Exercise description: What you should give back is a precise copy of the lines below from the one containing "Binder edit F33Y, with target P100 and F104." through the one containing "Binder edits E34W", with no pictures.

-*-

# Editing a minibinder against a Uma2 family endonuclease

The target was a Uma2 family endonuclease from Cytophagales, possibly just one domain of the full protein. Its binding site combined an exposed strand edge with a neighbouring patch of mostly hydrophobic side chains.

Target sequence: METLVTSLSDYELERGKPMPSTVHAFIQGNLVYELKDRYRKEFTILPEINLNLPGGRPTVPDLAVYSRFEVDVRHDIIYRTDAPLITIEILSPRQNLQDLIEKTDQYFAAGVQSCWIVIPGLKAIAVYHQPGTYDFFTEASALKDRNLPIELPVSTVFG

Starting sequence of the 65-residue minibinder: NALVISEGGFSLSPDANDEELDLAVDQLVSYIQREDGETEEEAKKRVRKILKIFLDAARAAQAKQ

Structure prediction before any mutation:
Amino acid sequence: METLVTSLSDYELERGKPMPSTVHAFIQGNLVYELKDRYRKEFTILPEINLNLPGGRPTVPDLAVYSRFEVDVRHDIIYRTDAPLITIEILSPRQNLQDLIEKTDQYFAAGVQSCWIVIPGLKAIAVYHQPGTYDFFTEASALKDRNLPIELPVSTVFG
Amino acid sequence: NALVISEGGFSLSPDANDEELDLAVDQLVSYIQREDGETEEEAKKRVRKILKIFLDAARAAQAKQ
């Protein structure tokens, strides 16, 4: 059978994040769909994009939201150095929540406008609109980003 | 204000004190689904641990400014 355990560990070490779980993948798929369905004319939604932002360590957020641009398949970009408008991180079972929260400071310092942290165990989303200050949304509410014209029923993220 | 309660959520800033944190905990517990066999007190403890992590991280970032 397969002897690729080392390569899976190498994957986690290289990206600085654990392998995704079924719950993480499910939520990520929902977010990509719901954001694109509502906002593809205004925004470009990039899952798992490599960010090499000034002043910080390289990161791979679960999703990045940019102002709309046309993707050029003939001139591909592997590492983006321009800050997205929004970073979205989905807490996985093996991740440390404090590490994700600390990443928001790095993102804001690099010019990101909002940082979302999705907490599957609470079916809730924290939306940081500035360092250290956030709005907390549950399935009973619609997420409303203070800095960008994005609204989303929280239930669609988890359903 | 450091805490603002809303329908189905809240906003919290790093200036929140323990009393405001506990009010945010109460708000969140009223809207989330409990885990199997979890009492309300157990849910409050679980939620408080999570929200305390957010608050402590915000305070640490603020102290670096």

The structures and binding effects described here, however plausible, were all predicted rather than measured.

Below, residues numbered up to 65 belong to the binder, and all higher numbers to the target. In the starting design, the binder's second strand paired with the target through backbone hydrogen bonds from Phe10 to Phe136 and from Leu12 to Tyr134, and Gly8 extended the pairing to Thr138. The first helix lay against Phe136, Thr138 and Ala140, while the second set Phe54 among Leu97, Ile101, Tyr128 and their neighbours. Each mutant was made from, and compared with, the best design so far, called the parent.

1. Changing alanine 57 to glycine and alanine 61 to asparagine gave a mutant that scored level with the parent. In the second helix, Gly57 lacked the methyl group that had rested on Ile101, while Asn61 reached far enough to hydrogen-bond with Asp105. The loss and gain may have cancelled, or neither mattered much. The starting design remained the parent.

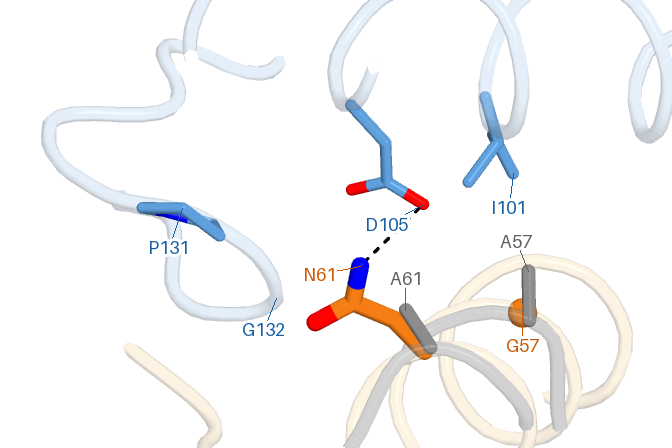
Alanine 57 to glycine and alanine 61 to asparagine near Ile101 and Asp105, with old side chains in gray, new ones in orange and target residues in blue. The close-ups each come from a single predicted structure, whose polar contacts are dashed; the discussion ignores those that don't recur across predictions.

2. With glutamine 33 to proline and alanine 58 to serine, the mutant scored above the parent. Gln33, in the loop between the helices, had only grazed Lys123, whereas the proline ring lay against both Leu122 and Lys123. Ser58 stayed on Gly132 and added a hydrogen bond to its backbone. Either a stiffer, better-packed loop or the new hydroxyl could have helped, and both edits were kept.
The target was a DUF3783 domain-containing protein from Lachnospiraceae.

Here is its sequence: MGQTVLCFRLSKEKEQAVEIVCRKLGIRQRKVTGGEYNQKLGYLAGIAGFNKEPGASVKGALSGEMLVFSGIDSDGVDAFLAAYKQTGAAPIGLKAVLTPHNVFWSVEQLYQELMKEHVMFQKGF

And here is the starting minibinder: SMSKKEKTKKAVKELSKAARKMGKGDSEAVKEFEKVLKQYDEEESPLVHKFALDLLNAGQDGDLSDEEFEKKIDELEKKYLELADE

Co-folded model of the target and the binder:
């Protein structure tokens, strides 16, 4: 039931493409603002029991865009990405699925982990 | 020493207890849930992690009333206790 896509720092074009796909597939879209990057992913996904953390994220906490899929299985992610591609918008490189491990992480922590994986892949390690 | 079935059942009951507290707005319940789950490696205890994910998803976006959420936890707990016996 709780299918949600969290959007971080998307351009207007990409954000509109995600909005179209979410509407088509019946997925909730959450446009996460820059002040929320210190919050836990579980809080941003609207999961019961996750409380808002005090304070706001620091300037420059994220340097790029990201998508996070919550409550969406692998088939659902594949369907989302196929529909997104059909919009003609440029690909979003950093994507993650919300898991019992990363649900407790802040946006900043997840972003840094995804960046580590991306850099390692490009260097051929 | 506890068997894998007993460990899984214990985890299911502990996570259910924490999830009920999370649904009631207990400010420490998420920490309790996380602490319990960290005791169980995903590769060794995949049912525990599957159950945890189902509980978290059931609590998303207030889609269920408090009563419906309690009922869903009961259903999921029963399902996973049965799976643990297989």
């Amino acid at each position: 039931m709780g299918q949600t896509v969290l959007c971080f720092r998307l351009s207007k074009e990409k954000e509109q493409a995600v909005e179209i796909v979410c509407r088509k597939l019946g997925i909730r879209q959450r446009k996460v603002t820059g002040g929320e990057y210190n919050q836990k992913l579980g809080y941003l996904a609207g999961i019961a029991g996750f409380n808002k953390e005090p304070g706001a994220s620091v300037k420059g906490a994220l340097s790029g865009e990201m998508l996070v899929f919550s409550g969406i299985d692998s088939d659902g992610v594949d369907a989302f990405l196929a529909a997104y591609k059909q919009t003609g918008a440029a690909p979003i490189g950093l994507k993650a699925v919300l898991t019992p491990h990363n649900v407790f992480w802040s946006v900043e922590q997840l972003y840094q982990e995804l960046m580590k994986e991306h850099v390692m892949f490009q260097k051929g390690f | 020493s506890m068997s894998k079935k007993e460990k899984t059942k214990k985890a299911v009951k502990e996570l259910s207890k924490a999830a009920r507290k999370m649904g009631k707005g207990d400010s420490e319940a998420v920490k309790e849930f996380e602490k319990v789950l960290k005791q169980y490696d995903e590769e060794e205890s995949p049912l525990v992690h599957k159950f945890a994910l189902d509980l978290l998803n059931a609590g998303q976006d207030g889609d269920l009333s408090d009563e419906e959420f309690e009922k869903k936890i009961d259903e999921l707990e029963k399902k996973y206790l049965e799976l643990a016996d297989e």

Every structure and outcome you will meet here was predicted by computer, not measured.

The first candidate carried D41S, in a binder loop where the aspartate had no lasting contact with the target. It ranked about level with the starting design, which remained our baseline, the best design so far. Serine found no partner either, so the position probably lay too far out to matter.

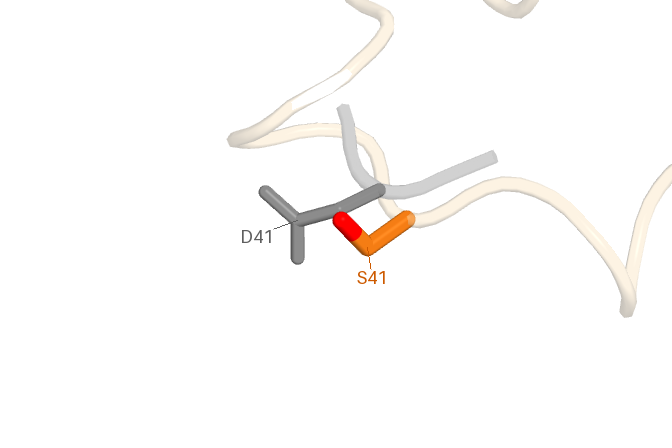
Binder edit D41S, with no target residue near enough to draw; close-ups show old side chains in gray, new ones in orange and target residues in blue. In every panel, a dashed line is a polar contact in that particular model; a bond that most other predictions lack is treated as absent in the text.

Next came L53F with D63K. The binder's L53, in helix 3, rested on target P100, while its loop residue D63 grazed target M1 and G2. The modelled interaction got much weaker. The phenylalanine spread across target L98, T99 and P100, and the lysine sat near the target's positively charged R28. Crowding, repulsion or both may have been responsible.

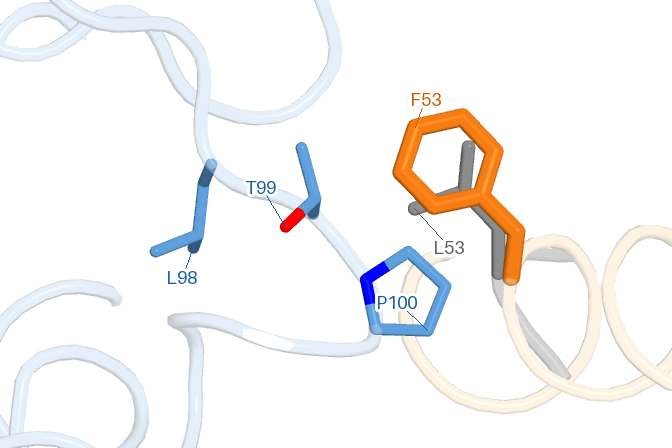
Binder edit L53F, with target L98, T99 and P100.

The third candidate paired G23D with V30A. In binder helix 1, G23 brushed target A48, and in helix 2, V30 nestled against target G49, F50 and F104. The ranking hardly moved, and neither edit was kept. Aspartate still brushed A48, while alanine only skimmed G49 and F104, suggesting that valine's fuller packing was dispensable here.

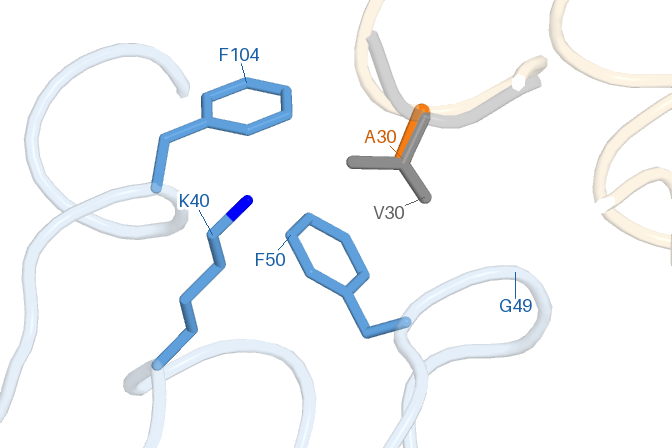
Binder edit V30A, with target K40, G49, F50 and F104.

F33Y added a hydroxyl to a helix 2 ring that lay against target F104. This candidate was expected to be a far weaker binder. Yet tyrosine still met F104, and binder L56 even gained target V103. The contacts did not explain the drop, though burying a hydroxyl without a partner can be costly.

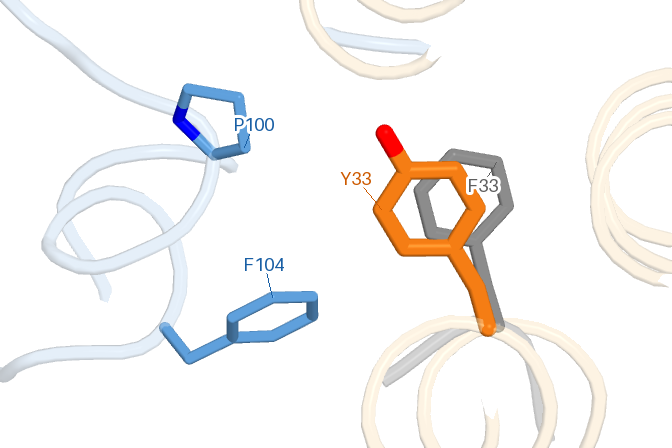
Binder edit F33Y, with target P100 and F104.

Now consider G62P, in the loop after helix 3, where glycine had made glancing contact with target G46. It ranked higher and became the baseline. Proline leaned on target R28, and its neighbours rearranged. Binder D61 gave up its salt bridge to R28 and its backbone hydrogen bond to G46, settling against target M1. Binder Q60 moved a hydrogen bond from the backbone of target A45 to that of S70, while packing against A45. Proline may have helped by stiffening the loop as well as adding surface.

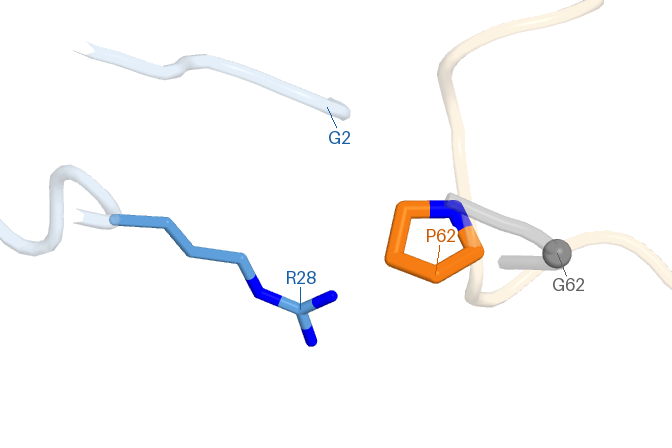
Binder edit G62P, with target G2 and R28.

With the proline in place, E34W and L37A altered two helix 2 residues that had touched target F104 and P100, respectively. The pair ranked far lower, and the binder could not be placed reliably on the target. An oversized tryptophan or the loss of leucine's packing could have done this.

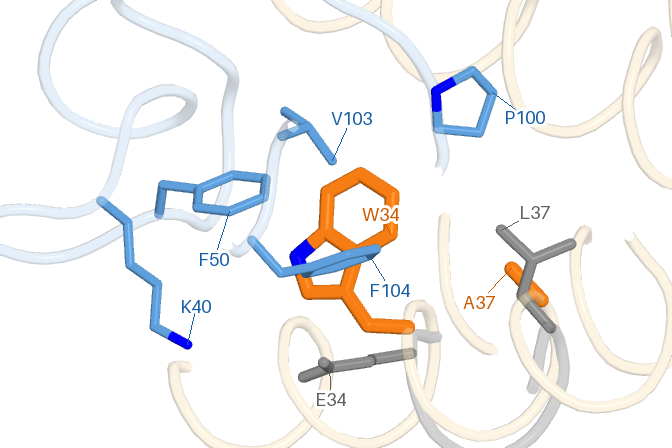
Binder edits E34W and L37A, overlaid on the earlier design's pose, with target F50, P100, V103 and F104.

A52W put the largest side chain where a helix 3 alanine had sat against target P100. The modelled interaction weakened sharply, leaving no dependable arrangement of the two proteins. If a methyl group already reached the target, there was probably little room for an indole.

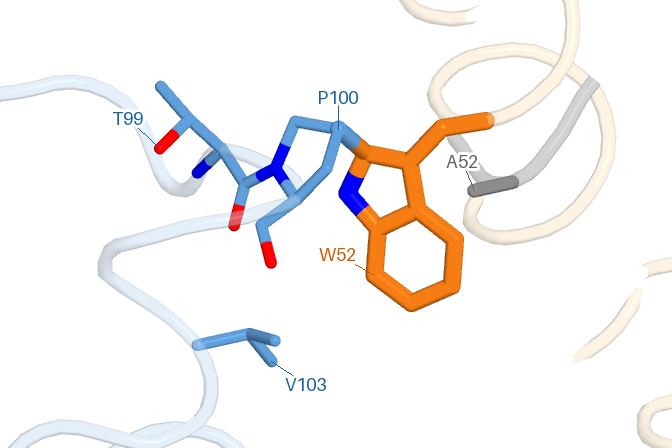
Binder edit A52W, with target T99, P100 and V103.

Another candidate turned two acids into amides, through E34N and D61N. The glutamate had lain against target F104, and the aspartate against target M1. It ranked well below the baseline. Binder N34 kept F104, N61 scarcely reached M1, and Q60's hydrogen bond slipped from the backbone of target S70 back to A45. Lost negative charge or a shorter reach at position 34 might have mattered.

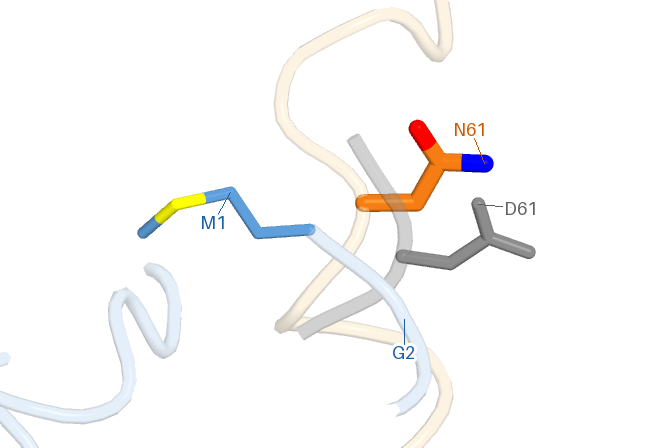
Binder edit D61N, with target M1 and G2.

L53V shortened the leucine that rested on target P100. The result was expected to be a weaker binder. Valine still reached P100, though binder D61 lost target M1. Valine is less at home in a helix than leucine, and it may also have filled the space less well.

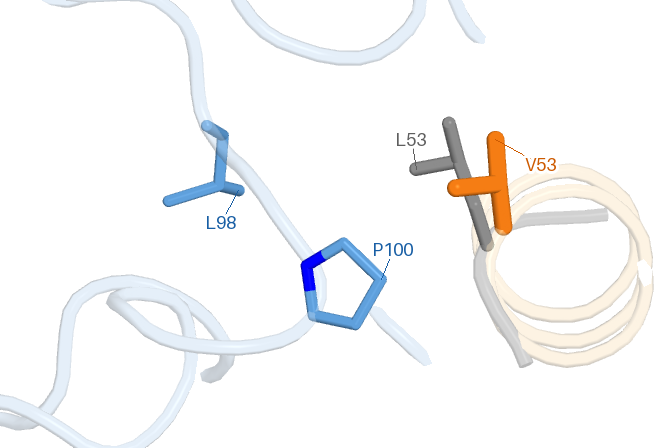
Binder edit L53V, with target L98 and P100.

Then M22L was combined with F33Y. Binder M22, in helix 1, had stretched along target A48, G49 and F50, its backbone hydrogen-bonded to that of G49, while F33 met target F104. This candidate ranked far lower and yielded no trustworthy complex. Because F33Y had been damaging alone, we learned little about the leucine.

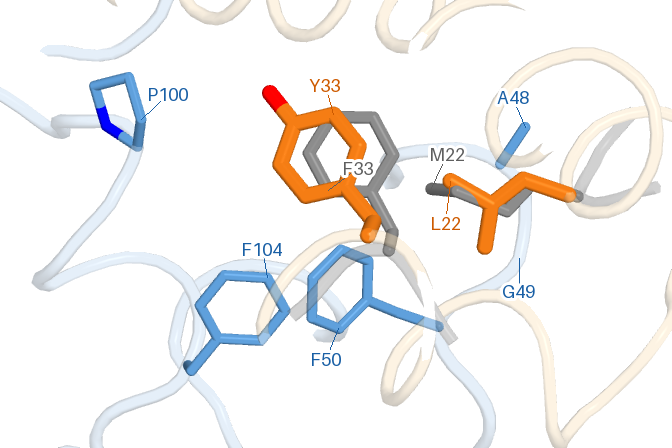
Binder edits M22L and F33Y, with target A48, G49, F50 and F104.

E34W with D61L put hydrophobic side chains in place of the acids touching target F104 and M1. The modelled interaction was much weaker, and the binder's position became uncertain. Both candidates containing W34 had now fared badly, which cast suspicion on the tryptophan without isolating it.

-*-

Response to the task:
Binder edit F33Y, with target P100 and F104.

Now consider G62P, in the loop after helix 3, where glycine had made glancing contact with target G46. It ranked higher and became the baseline. Proline leaned on target R28, and its neighbours rearranged. Binder D61 gave up its salt bridge to R28 and its backbone hydrogen bond to G46, settling against target M1. Binder Q60 moved a hydrogen bond from the backbone of target A45 to that of S70, while packing against A45. Proline may have helped by stiffening the loop as well as adding surface.

Binder edit G62P, with target G2 and R28.

With the proline in place, E34W and L37A altered two helix 2 residues that had touched target F104 and P100, respectively. The pair ranked far lower, and the binder could not be placed reliably on the target. An oversized tryptophan or the loss of leucine's packing could have done this.

Binder edits E34W and L37A, overlaid on the earlier design's pose, with target F50, P100, V103 and F104.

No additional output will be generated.